A study published in the journal Drug and Alcohol Dependence in 2011 found that more than half — 52% — of former NFL players reported using opioids during their career, and 71% of those players reported misusing opioids.
The prevalence of current opioid use among those players was 7%, according to that study: about three times the rate of use among the general population. The study included 644 retired players who answered questions in a telephone survey about their opioid use.
James never worried about developing an opioid addiction, “because I was getting them from a doctor,” he said, but Aubrey worried.
Within weeks of his injury, James joined the about 2.5 million Americans who struggle with opioid use disorder.
In an effort to help him stop using pills, his wife suggested that James use pot to treat his pain.

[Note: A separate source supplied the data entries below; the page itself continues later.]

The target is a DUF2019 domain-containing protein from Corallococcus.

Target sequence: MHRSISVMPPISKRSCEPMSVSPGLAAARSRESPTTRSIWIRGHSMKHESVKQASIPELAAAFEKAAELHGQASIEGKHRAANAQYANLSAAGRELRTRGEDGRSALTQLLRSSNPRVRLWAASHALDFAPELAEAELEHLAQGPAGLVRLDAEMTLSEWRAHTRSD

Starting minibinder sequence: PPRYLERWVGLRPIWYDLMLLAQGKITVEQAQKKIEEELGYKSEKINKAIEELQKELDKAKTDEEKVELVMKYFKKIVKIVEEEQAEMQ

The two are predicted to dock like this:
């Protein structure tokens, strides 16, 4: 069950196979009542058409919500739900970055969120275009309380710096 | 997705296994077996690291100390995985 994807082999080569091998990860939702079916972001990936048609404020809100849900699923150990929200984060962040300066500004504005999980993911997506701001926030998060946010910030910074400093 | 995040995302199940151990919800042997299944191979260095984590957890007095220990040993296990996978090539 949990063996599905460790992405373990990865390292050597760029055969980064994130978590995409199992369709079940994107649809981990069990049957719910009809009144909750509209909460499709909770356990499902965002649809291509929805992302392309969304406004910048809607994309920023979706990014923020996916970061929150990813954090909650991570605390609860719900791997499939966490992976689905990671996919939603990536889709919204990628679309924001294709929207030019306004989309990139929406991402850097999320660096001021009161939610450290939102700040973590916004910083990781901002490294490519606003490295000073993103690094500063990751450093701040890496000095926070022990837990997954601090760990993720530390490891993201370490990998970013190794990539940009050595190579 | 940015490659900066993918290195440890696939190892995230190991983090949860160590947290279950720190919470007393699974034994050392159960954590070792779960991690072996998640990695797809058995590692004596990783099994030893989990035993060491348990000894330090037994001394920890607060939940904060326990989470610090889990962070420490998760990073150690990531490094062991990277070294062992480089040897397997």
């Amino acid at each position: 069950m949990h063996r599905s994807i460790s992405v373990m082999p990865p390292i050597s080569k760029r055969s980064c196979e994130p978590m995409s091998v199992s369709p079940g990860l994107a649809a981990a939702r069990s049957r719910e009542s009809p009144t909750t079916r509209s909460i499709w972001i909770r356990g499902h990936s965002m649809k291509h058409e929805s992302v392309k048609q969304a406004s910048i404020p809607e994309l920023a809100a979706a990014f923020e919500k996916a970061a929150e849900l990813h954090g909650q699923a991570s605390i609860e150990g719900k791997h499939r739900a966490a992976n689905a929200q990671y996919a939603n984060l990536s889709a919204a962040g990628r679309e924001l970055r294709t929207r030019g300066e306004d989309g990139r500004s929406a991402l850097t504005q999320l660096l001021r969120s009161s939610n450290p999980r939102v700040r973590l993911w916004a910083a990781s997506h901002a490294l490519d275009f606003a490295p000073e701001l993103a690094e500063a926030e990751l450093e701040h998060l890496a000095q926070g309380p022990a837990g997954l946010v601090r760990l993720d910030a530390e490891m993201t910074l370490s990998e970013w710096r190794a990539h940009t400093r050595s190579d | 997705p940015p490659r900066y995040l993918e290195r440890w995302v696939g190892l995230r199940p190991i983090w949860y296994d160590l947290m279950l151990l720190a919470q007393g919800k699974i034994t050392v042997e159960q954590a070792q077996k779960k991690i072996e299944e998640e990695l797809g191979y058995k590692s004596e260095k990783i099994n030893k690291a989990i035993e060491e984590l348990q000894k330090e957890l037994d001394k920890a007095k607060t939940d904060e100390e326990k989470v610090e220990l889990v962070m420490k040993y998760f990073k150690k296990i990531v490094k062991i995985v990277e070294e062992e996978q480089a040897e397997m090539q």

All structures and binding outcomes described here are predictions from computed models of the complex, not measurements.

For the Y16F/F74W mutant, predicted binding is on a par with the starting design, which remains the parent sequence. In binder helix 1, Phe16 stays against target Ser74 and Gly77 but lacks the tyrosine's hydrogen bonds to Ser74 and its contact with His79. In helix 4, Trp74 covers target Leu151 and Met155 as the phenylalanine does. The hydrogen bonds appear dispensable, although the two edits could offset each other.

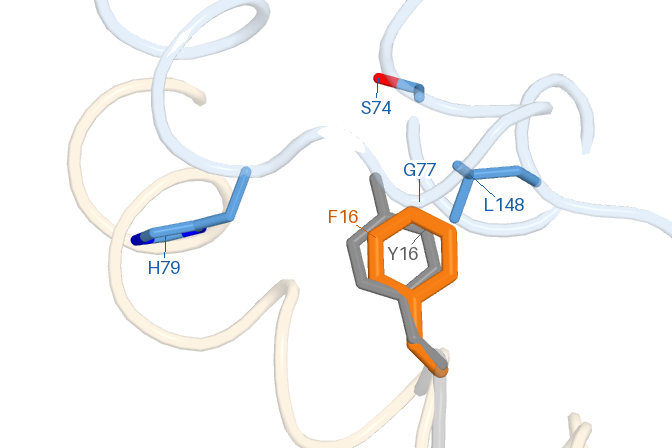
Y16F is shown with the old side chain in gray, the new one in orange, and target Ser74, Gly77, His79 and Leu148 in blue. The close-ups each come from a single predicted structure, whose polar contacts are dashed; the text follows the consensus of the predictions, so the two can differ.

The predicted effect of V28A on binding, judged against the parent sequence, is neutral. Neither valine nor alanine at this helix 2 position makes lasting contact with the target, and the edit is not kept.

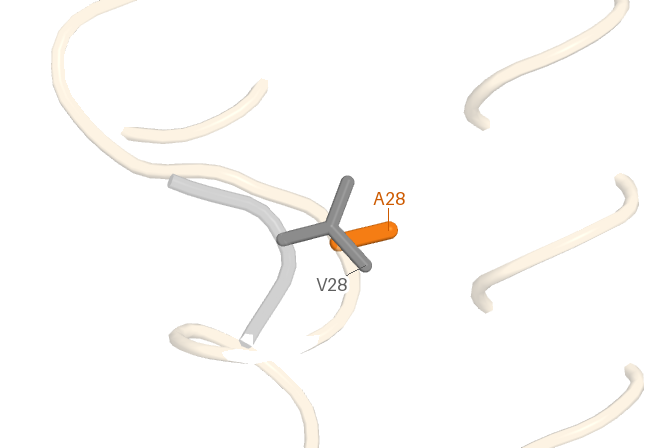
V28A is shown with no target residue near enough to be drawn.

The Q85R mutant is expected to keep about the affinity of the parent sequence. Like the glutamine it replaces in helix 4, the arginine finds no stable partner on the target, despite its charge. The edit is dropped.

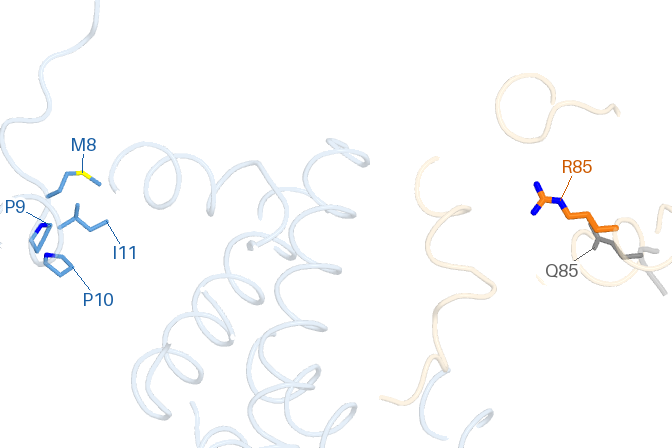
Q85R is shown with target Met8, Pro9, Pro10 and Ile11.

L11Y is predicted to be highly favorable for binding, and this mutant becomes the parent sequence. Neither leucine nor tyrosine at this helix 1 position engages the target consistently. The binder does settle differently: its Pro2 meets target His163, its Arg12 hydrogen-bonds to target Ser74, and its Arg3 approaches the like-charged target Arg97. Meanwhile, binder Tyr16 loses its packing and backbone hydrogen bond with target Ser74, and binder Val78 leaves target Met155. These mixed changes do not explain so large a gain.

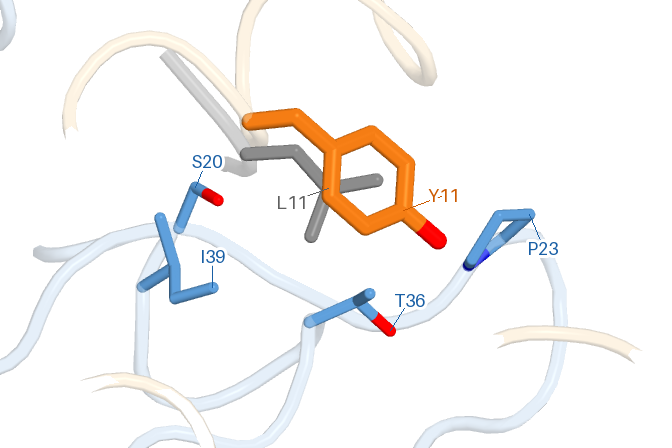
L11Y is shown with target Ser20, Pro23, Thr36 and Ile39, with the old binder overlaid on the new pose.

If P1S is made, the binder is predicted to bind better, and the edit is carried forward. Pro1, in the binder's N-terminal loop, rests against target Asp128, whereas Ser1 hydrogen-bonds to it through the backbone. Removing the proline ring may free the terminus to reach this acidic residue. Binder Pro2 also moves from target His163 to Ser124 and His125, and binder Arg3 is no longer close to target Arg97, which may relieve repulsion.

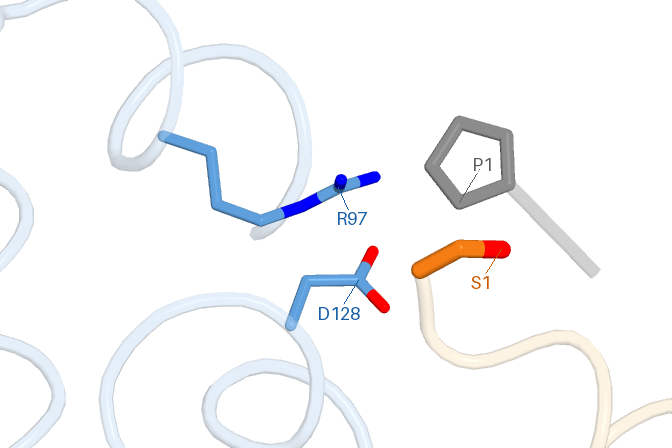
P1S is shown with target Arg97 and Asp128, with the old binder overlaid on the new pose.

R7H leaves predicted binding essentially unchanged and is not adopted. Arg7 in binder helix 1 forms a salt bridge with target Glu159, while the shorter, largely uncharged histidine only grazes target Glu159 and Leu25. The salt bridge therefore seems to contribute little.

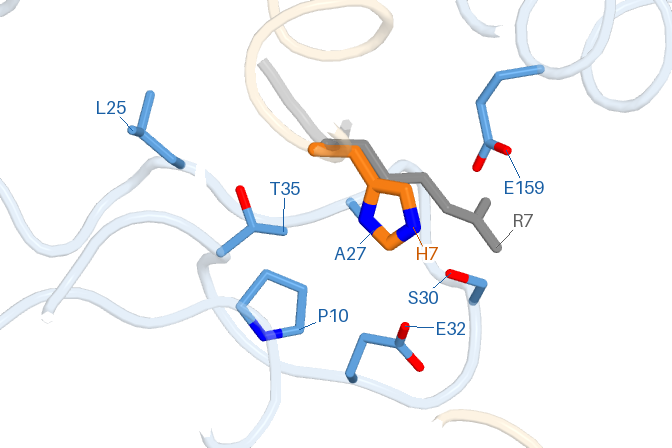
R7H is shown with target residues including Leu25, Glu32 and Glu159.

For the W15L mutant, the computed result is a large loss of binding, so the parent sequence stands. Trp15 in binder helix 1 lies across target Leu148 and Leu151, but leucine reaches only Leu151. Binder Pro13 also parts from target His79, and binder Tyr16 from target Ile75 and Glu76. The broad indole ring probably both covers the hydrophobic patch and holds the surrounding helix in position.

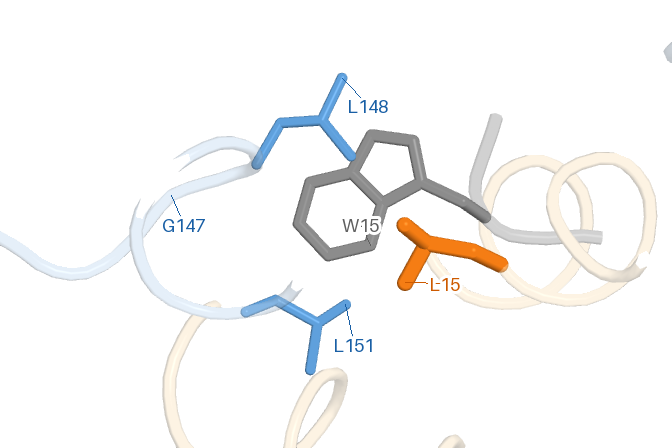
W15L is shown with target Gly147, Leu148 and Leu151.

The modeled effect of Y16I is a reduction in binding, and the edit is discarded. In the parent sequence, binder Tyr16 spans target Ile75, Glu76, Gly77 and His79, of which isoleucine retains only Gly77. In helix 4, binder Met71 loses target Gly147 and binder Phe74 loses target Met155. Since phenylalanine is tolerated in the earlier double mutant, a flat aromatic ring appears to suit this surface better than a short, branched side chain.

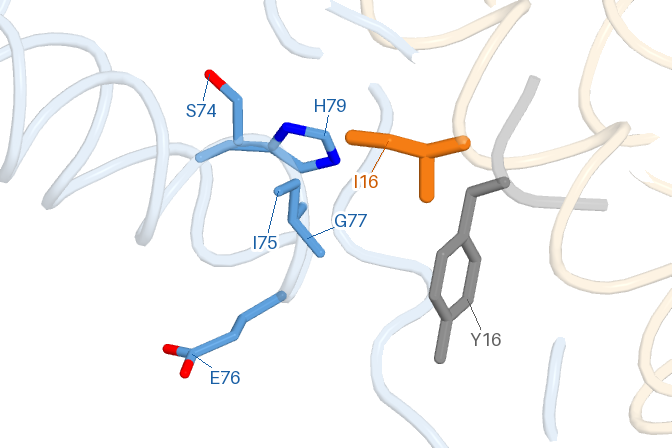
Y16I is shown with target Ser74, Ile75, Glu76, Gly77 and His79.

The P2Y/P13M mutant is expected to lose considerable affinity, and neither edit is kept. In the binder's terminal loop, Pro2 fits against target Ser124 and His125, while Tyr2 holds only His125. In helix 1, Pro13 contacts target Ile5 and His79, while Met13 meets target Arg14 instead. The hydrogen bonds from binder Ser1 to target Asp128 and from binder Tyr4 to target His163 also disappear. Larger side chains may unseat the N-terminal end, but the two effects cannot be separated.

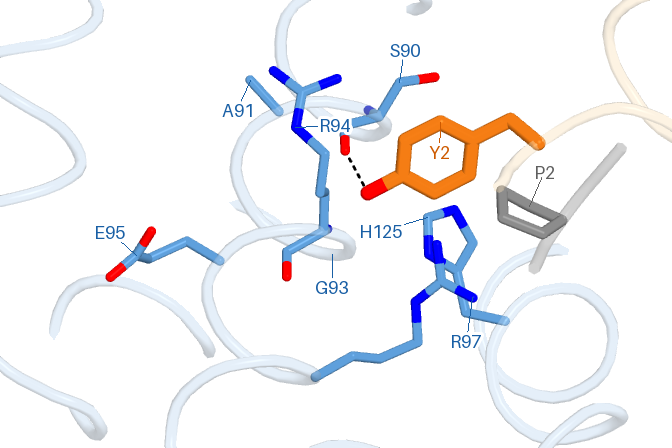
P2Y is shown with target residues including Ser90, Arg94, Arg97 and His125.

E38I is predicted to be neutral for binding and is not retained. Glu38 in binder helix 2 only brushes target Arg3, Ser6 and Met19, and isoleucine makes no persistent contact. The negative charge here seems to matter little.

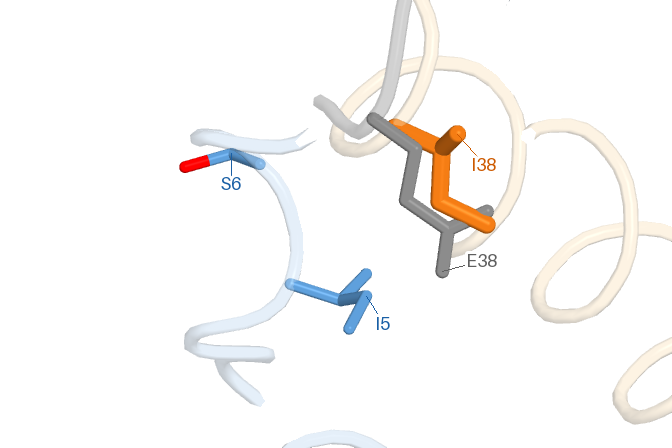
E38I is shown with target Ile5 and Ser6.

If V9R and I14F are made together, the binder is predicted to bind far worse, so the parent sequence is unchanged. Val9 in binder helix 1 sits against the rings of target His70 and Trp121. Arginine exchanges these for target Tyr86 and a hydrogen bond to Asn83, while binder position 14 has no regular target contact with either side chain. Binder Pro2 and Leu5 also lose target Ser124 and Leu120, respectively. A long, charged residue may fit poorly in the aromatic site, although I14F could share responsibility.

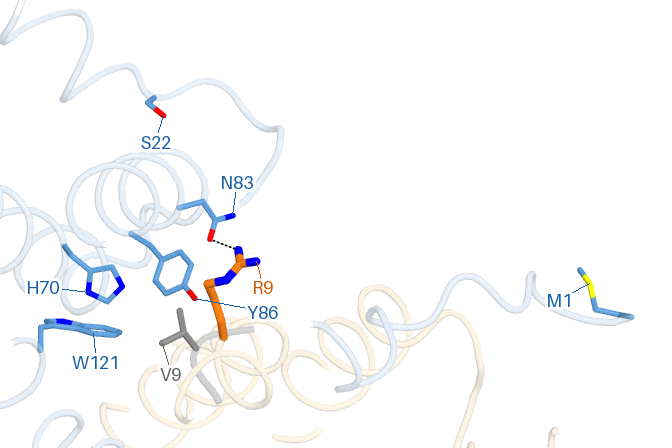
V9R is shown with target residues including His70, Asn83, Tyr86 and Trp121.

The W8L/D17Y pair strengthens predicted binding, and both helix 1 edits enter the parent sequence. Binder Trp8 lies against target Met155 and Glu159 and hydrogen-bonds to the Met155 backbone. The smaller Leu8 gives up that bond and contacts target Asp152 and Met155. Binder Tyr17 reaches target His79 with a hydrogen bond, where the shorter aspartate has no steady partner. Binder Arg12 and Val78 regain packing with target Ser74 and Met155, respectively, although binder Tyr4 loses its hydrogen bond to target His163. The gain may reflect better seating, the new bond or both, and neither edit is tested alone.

James, a 27-year-old father of two, knew that he needed to stop using opioids whenever he thought about “the notion that I would do what my father did to me, to my boys,” he said. His sons are 4 and 1.
He remained skeptical, however, about using marijuana to make that change.
“I thought, ‘Weed? No, that’s a street drug.’ I didn’t even want to hear what it had to offer,” he said, but after more convincing, he finally tried marijuana in February 2014, and it helped him get off the opioids.
“I felt like I was beginning a new life,” he said.
Yet since cannabis is banned in the NFL and James was unsure how he could get more, he said, he didn’t use it again until last year.
Then, in August, James took a drug test as part of the NFL’s routine testing program. In October, he learned that the test was positive for marijuana, leading to his filing of the therapeutic use exemption for cannabis.
“This is the first active player who’s been willing to put their professional career on the line, to openly admit that they not only have been using this cannabis but need it to function at the highest level,” said Dr. Sue Sisley, an Arizona-based physician who is a board member of the nonprofit Doctors for Cannabis Regulation and has been helping James with his exemption application.
“Mike’s case is such a perfect example of why cannabis needs to be made available because he’s really not a candidate for opioids,” she said. “So this is a safe alternative for him.”
‘I’m not ashamed of it. … I have a life to live’
Twenty-nine states, the District of Columbia, Guam and Puerto Rico have approved some form of legalized cannabis. The first state in the U.S. to legalize marijuana for medicinal use was California, in 1996.
As it turns out, 69% of Americans say they approve of a professional athlete using marijuana for pain, and 67% say that using a doctor’s prescription for an opioid is a greater health risk than using a doctor’s prescription for marijuana, according to a Yahoo News/Marist Poll released last year.
The stance of the NFL remains somewhat unclear, and the league did not respond to a request for comment.
In 2016, the NFL Players Association formed a committee to investigate all pain management options for players, including cannabis.
“Our job is to find the best medical science to support your therapeutic use exemption,” DeMaurice Smith, executive director of the NFL Players Association, told Gupta.
As for James’ case, “what I would say to him and every NFL player: Our job is to figure out, how do we build the best medical support for the best treatment for you?” Smith said.
James never would have guessed that he would make history due to a therapeutic use exemption, but if, 30 years from now, his biography states “medicinal marijuana advocate,” he would be fine with that.
“I’m not ashamed of it,” James said. “I’m not embarrassed about it. It is something that I will continue to use because I have a life to live.”